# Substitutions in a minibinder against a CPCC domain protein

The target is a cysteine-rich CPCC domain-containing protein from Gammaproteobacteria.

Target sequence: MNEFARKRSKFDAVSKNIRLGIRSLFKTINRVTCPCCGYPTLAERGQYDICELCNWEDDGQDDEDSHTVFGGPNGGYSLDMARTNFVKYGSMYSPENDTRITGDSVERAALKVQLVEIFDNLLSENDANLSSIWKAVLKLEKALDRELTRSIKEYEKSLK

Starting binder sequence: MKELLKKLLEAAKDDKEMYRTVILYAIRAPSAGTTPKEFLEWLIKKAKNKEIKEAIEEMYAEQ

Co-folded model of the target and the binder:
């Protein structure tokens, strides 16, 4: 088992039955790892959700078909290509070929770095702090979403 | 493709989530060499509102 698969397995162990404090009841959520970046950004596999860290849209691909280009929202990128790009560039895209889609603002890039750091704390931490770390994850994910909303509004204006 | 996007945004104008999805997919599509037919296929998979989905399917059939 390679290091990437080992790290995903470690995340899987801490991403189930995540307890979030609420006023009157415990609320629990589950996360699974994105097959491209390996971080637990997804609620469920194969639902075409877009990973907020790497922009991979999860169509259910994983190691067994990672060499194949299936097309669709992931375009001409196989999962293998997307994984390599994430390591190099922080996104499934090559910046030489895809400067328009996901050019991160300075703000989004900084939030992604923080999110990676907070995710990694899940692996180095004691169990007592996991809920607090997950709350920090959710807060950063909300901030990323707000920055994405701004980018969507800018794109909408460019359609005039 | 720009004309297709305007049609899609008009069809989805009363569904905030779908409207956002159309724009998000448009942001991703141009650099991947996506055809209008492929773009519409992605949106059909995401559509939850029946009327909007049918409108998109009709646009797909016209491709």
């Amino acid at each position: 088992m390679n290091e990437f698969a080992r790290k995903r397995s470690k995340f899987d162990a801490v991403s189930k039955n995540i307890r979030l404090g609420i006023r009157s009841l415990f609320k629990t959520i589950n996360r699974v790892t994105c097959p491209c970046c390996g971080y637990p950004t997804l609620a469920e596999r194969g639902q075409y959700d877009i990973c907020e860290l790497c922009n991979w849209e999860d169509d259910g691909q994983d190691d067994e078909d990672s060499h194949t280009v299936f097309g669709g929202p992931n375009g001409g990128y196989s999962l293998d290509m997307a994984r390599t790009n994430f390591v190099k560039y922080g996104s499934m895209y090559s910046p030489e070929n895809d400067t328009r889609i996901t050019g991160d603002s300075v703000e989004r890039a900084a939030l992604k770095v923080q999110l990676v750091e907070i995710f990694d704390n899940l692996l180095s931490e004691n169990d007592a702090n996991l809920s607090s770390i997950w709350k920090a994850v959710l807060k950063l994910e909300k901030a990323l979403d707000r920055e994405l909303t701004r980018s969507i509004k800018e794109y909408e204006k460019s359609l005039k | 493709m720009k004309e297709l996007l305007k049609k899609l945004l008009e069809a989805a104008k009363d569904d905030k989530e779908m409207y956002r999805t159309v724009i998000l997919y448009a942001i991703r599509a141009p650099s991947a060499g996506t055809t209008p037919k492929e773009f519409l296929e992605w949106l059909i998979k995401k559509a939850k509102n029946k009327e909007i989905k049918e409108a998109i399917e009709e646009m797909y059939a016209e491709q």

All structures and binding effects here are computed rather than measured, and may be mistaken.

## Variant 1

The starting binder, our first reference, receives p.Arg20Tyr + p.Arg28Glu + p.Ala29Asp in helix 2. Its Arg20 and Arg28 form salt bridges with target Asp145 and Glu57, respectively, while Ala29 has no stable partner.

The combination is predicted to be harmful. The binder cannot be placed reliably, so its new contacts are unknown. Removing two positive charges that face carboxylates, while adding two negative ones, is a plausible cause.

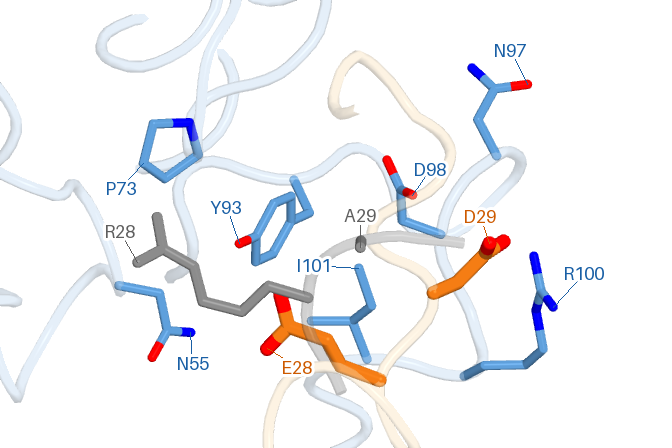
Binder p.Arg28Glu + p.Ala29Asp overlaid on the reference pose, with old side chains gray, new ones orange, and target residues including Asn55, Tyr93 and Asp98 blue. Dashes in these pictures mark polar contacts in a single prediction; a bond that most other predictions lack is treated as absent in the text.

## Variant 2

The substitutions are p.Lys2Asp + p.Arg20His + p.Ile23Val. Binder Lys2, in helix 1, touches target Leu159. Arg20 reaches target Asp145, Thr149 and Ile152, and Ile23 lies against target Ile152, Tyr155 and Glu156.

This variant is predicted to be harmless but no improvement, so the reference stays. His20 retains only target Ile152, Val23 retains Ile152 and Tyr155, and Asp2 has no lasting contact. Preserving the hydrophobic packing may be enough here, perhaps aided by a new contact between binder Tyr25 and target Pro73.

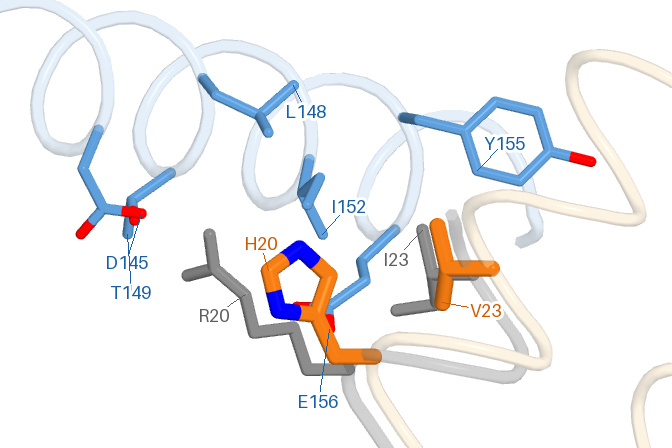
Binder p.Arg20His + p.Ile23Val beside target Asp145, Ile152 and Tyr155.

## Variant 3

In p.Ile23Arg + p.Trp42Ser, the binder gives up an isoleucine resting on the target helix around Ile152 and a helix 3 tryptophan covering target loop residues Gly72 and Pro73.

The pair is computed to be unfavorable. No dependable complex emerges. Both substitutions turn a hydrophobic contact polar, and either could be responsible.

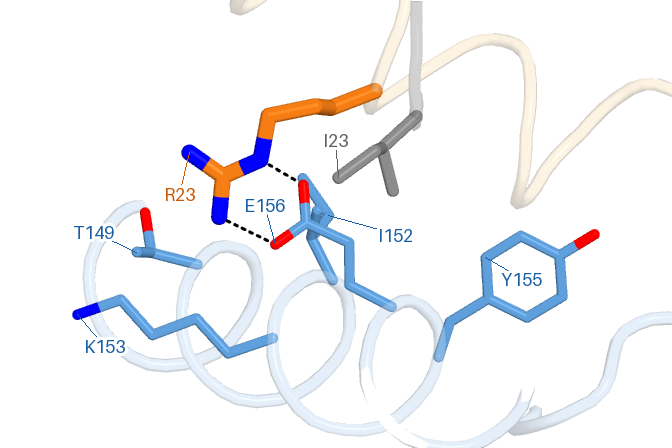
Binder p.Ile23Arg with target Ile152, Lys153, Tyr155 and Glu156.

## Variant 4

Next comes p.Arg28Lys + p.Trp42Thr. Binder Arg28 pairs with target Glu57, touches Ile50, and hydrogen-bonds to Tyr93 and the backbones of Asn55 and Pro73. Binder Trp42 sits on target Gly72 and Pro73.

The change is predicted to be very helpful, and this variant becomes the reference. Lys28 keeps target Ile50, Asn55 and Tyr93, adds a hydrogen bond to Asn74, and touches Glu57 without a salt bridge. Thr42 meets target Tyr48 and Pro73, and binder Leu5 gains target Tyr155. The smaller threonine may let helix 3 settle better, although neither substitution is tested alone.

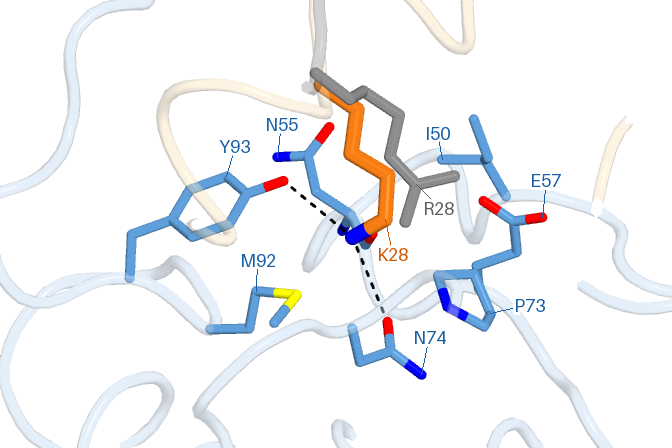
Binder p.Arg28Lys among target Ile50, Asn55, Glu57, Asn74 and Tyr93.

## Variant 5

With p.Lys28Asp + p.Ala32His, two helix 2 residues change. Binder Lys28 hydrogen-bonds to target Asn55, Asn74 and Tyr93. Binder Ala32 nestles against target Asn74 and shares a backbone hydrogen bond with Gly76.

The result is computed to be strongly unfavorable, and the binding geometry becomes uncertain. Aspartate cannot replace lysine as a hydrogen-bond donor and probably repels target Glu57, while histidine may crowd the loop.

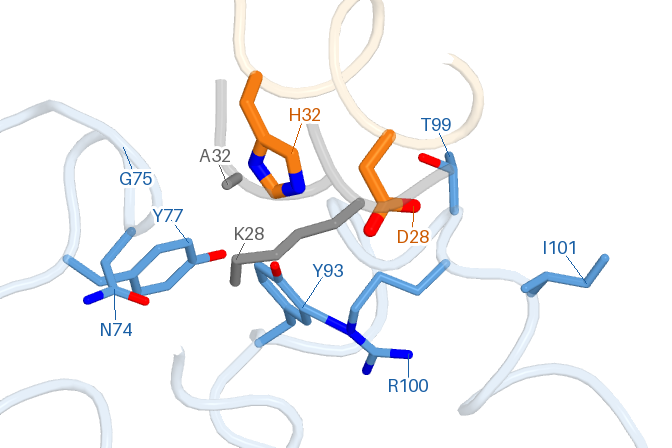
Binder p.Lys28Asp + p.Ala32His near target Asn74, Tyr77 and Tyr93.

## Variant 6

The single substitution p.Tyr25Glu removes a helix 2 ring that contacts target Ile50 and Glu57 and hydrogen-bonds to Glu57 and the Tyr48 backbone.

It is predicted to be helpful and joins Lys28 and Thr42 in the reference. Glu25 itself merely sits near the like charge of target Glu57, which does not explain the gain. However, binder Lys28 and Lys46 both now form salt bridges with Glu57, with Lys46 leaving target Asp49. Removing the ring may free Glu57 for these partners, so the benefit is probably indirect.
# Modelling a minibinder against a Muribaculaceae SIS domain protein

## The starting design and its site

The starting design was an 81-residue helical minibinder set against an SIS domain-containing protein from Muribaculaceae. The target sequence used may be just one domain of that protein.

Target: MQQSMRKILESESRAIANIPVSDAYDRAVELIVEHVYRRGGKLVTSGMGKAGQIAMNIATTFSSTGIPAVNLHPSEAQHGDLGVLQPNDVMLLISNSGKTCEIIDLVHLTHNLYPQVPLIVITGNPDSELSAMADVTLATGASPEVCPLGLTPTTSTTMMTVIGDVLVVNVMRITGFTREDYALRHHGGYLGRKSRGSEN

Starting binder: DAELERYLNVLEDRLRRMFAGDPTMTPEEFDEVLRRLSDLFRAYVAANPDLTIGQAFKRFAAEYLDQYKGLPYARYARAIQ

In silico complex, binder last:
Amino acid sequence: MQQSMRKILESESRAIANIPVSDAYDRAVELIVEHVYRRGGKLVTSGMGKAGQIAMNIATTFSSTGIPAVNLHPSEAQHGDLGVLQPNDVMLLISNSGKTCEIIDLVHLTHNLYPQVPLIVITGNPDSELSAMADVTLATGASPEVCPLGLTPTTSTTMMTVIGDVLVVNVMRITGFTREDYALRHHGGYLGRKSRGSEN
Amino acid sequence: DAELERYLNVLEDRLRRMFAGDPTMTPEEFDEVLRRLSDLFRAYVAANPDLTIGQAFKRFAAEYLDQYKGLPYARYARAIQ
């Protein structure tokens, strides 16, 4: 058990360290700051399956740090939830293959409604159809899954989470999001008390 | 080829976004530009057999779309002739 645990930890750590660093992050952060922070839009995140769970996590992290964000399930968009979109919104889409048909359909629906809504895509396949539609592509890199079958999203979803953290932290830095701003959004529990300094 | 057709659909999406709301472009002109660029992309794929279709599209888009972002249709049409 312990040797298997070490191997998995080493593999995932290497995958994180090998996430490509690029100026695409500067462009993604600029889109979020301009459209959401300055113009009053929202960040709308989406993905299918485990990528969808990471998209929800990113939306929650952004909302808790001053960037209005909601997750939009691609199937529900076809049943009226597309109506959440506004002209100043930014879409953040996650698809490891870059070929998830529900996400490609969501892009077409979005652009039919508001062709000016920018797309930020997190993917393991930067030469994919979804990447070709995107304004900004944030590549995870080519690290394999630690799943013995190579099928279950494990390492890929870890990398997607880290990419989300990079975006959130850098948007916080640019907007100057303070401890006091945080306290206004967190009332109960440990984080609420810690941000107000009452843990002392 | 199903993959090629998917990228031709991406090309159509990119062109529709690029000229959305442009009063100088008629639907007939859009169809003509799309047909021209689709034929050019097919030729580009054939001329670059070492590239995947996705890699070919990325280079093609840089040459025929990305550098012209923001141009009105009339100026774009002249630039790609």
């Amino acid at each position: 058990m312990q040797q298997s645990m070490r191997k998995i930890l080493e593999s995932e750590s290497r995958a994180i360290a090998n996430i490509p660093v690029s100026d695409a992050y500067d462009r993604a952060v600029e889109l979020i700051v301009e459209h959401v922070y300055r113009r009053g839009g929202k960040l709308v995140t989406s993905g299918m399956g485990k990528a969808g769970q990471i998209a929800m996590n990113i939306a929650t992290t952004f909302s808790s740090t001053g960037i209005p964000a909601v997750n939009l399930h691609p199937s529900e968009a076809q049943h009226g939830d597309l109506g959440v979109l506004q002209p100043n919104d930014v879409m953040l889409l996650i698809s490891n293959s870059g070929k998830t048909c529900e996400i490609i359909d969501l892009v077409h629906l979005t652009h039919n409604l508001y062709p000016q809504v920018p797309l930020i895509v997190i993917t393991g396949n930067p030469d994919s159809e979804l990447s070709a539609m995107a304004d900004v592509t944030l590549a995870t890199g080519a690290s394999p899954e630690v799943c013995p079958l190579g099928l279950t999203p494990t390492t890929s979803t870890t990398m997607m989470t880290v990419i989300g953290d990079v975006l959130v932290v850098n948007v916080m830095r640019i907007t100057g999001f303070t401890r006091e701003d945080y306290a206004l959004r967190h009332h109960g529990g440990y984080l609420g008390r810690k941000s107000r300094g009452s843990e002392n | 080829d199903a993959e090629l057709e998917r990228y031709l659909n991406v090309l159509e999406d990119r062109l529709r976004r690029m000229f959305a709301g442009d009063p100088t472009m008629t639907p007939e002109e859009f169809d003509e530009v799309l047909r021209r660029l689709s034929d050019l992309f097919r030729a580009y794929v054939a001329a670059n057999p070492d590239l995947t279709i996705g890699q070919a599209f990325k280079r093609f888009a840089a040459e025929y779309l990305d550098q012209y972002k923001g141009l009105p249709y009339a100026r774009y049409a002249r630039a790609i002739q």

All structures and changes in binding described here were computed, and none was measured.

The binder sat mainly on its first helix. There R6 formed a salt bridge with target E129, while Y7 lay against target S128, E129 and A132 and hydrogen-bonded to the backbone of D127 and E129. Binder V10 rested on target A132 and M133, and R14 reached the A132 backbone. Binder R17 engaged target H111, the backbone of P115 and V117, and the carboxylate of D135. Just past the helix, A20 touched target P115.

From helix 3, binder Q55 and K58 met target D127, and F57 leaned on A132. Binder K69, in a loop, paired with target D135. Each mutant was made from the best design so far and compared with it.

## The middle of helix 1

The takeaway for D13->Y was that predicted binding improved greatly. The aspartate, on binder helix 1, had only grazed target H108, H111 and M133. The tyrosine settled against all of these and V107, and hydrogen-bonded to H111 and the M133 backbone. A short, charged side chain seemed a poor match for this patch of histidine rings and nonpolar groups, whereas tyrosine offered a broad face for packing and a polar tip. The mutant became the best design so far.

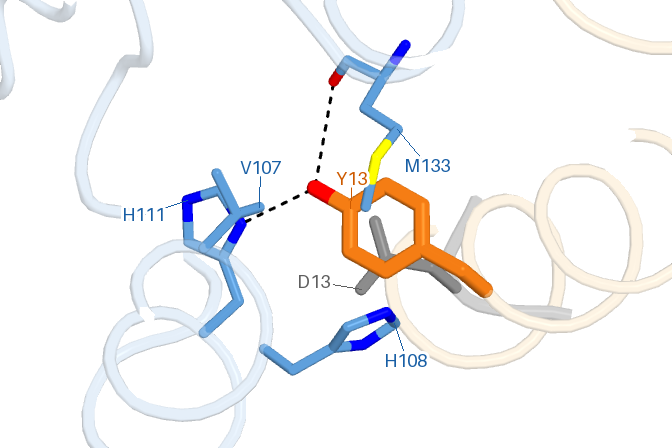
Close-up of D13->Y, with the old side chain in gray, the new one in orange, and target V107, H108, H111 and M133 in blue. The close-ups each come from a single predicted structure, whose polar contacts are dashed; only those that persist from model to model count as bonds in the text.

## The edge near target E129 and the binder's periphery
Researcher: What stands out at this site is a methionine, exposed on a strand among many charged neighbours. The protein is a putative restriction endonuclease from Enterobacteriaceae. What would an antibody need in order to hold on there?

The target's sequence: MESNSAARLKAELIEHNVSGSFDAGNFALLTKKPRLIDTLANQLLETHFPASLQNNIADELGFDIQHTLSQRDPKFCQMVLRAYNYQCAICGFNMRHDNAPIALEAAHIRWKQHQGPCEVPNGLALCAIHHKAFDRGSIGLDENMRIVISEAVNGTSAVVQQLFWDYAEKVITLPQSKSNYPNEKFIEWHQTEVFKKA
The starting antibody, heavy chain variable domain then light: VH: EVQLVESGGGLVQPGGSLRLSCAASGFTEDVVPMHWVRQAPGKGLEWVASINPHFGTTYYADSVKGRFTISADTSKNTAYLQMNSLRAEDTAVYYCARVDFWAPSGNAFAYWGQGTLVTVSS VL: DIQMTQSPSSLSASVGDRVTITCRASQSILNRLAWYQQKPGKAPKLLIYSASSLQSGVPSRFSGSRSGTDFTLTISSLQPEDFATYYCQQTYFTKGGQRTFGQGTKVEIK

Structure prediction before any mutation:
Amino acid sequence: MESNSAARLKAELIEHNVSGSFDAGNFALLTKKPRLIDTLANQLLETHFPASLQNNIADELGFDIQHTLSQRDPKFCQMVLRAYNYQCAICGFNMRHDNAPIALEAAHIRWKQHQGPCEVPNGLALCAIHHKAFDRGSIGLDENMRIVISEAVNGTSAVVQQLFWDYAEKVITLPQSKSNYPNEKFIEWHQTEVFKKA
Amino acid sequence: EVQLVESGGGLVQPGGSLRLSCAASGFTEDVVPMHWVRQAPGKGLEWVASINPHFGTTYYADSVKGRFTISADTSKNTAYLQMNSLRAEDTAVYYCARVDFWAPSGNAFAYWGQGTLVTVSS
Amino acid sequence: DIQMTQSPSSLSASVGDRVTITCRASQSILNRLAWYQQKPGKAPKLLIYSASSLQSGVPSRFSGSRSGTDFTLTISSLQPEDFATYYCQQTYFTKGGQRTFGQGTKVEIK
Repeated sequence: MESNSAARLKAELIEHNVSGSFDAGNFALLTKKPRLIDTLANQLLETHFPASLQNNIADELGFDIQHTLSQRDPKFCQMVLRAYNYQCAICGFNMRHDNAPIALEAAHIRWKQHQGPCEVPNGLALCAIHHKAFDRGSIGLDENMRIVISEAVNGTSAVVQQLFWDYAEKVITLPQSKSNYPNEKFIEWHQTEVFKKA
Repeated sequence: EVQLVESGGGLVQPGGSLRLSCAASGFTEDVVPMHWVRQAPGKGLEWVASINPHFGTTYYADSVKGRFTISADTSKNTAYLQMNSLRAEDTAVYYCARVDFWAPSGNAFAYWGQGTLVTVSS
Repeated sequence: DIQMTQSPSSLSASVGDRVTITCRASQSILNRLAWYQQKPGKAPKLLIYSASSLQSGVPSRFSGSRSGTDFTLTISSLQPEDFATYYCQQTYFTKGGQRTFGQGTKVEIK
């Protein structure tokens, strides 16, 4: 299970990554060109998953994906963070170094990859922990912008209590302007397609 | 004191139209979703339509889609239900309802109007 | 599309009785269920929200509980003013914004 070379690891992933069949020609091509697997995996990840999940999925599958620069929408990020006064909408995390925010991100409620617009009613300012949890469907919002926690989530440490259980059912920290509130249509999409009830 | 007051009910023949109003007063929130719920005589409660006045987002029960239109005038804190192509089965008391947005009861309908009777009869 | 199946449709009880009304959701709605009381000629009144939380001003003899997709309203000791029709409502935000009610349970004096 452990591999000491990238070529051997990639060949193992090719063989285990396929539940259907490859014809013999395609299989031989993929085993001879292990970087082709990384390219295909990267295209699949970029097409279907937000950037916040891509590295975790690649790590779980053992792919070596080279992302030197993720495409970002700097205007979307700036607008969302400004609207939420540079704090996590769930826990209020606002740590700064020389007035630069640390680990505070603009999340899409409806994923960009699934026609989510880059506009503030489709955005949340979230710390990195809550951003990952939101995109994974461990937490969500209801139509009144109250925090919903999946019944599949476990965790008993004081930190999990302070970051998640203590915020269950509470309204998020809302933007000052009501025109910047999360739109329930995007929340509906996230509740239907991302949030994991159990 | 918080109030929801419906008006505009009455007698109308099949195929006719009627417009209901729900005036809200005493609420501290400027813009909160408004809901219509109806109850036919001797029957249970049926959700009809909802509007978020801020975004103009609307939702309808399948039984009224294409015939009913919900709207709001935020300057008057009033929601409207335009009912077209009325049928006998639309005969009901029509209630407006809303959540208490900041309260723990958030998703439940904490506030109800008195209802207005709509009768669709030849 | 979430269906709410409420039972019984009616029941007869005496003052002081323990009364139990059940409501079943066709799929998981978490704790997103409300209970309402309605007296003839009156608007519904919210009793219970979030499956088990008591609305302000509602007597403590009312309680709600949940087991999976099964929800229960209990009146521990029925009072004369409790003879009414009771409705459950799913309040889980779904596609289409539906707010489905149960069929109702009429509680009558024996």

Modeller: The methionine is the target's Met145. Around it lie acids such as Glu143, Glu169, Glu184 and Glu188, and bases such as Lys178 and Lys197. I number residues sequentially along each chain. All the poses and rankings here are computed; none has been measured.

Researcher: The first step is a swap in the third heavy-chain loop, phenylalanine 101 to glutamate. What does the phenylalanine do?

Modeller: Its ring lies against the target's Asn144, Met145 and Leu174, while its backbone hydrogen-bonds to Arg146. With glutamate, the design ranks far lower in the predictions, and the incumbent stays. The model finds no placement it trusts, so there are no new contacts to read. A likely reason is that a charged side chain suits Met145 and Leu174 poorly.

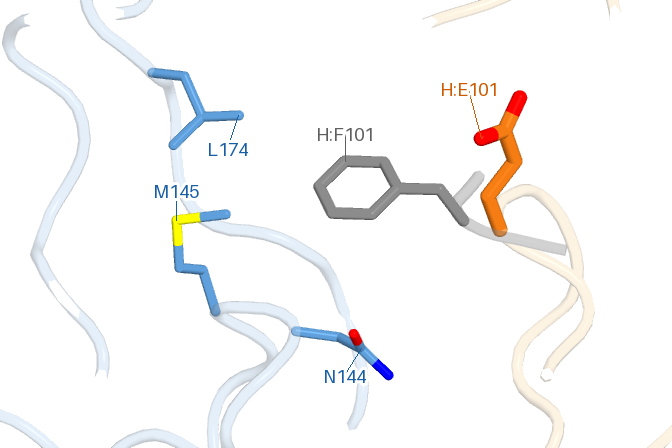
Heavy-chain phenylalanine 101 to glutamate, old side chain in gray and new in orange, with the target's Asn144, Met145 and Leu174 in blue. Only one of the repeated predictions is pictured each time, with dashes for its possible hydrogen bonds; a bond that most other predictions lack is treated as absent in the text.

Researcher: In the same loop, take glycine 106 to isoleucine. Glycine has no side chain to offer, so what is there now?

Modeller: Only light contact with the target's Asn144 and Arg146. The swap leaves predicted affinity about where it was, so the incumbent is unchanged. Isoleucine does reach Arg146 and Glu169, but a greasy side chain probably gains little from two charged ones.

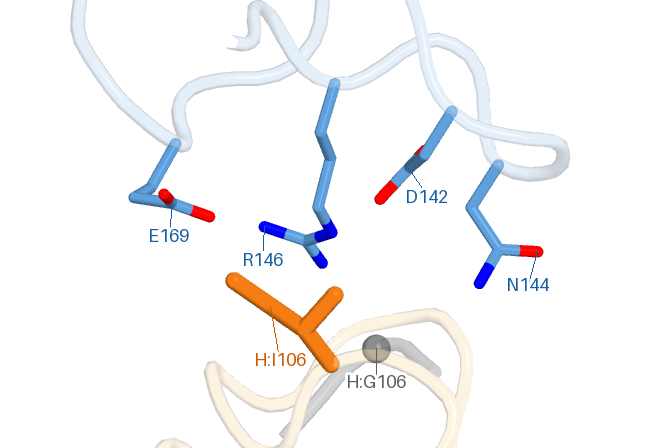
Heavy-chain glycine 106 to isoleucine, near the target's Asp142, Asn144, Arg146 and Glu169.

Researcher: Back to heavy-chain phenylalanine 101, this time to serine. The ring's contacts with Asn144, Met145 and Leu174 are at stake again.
..........
--- WHAT THE TASK REQUIRES ---
In the listing above, find each line with "MQQSMRKILESESRAIANIPVSDAYDRAVELIVEHVYRRGGKLVTSGMGKAGQIAMNIATTFSSTGIPAVNLHPSEAQHGDLGVLQPNDVMLLISNSGKTCEIIDLVHLTHNLYPQVPLIVITGNPDSELSAMADVTLATGASPEVCPLGLTPTTSTTMMTVIGDVLVVNVMRITGFTREDYALRHHGGYLGRKSRGSEN" and copy it.

--- FINISHED TASK ---
Target: MQQSMRKILESESRAIANIPVSDAYDRAVELIVEHVYRRGGKLVTSGMGKAGQIAMNIATTFSSTGIPAVNLHPSEAQHGDLGVLQPNDVMLLISNSGKTCEIIDLVHLTHNLYPQVPLIVITGNPDSELSAMADVTLATGASPEVCPLGLTPTTSTTMMTVIGDVLVVNVMRITGFTREDYALRHHGGYLGRKSRGSEN
Amino acid sequence: MQQSMRKILESESRAIANIPVSDAYDRAVELIVEHVYRRGGKLVTSGMGKAGQIAMNIATTFSSTGIPAVNLHPSEAQHGDLGVLQPNDVMLLISNSGKTCEIIDLVHLTHNLYPQVPLIVITGNPDSELSAMADVTLATGASPEVCPLGLTPTTSTTMMTVIGDVLVVNVMRITGFTREDYALRHHGGYLGRKSRGSEN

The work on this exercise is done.